Before Rod Steiger became an unmerciful ham in such legendary howlers as The Amityville Horror and The Specialist, he was a talent of towering strength; one of the rare actors of his generation who could convince you to surrender your very dignity by the mere hint of a simmering growl. His most memorable (and Oscar-winning) performance was featured in 1967’s In the Heat of the Night, but his best  and most nuanced  was 1965’s The Pawnbroker, one of the first (and to this day, among the most powerful) films dealing with the Holocaust. Directed by Sidney Lumet when he still believed in the cinema as a craft and not as a form of prostitution, the film is set in 1960s Harlem, but provides brutally effective flashbacks (edited to approximate Steiger’s shattered memory) to the camps. As Sol Nazerman, Steiger is reserved, bitter, and defiantly unfeeling (understandably, as he lost everything), but so restrained that we sense a boiling rage that spits out on occasion, but never really explodes in full. Sol is calm and dignified in his own way, although there’s no mistaking his unyielding misanthropy, which is best expressed in his blunt retorts to the losers and fools who peddle their worthless wares in his pawn shop.
Geraldine Fitzgerald is Marilyn, a woman who attempts to reach Sol through kindness, but is quickly rebuffed in a speech so devastating that it all but closes the book on loneliness. Sol is a man who simply does not want to be embraced, as his experiences have taught him to loathe the world and its infinite capacity to wound. There might be redemption, but he will never be of the mind to search for it.

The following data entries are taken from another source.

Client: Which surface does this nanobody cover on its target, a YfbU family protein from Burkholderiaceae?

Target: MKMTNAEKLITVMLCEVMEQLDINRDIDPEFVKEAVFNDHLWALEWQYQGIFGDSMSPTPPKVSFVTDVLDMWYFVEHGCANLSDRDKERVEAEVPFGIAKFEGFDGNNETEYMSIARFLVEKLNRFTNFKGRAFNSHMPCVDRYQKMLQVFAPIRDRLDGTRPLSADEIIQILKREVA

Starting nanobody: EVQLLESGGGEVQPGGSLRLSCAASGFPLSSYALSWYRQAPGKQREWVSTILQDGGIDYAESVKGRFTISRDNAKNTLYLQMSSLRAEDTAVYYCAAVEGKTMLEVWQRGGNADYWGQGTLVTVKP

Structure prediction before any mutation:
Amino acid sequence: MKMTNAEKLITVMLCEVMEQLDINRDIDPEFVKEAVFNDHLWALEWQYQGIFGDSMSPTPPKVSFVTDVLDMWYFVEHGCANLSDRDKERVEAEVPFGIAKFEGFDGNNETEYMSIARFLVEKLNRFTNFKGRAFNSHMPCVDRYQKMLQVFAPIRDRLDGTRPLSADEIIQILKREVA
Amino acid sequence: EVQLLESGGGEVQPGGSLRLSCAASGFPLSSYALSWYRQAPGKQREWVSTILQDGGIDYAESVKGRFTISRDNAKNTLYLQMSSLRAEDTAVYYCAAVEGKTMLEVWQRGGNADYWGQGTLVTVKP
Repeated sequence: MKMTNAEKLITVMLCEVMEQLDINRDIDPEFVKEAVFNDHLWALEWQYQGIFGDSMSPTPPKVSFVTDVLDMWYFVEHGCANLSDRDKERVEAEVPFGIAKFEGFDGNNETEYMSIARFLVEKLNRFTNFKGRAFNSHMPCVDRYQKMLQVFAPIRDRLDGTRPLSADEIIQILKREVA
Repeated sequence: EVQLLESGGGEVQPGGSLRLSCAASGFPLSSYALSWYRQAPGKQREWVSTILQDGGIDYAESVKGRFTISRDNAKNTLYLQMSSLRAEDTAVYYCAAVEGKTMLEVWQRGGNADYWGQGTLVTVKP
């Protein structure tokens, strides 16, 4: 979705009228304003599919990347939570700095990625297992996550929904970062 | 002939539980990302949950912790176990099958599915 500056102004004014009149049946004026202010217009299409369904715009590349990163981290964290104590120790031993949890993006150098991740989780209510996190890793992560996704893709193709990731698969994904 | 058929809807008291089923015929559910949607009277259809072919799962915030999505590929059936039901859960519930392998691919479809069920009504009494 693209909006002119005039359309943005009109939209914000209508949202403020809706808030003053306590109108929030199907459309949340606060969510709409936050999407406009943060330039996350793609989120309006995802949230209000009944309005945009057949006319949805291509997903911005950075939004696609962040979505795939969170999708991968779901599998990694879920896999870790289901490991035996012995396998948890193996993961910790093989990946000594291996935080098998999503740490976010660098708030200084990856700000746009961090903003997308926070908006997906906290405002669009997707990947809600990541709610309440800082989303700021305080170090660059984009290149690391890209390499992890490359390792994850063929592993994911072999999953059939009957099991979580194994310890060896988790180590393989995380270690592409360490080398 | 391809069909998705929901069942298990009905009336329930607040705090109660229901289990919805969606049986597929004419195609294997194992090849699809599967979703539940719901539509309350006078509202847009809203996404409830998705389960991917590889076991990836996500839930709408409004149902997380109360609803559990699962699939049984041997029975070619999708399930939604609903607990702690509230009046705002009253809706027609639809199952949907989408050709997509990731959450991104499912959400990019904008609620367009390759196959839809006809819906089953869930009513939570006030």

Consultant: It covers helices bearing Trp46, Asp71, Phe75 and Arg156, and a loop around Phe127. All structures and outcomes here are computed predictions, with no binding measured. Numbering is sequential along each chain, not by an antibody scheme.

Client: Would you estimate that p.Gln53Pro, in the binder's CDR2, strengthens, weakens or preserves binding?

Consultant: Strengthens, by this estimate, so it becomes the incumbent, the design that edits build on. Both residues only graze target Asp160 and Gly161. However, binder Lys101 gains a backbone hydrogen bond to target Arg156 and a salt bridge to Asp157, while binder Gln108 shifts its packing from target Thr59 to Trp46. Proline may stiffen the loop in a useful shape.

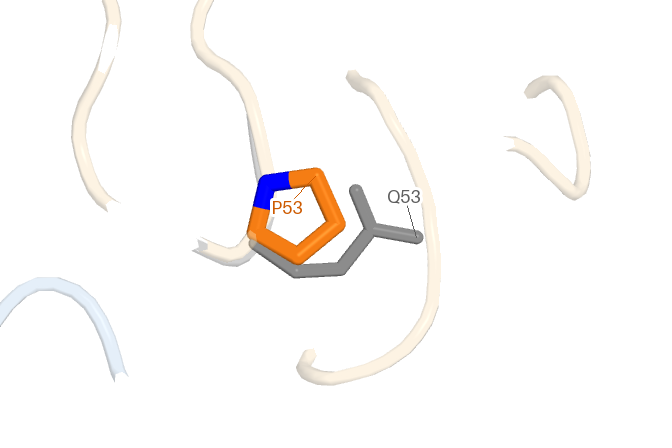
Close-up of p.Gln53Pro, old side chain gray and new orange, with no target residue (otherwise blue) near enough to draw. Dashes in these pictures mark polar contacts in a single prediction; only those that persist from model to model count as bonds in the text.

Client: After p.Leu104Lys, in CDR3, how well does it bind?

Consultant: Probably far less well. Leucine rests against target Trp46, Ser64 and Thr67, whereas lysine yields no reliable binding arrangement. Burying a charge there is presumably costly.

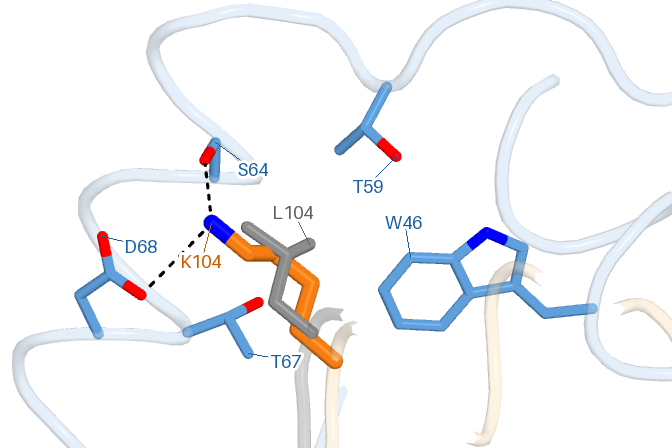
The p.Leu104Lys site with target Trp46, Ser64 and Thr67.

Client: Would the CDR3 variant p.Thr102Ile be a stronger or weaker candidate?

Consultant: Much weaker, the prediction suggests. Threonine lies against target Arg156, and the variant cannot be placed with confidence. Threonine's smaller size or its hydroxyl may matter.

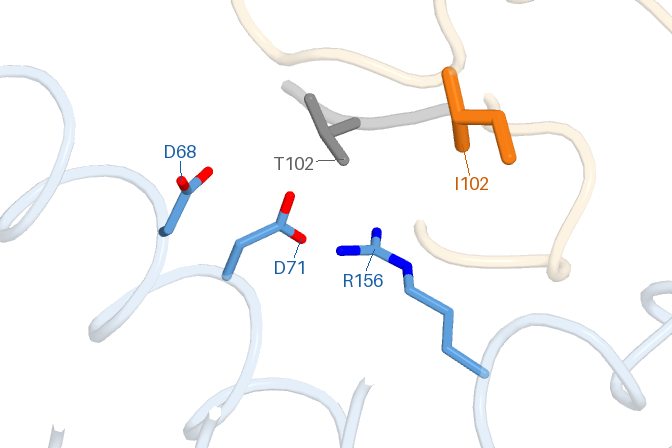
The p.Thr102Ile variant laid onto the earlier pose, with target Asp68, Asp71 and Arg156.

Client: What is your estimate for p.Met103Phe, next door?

And by the end, Sol does begin to look upon an employee as more than a nuisance, but is rewarded for his brief flirtation with humanity by experiencing yet another painful loss, which brings forth Sol’s lone expression of grief, brilliantly captured as a silent scream. It’s gutting to be sure, as we know that Sol has received the death blow to his hellish life. At bottom, The Pawnbroker is a somber, downbeat, wholly depressing slog through the miserable death march of the 20th Century, and as such it shines with the best of the silver screen. There are no blessings in disguise, nor rainbows to be followed, nor blossoming love affairs to cut through the hardship. Instead, there is just a man; a representation of an unthinkable massacre in our midst, but also a single entity that, despite the company he no doubt keeps, feels untethered and so very alone.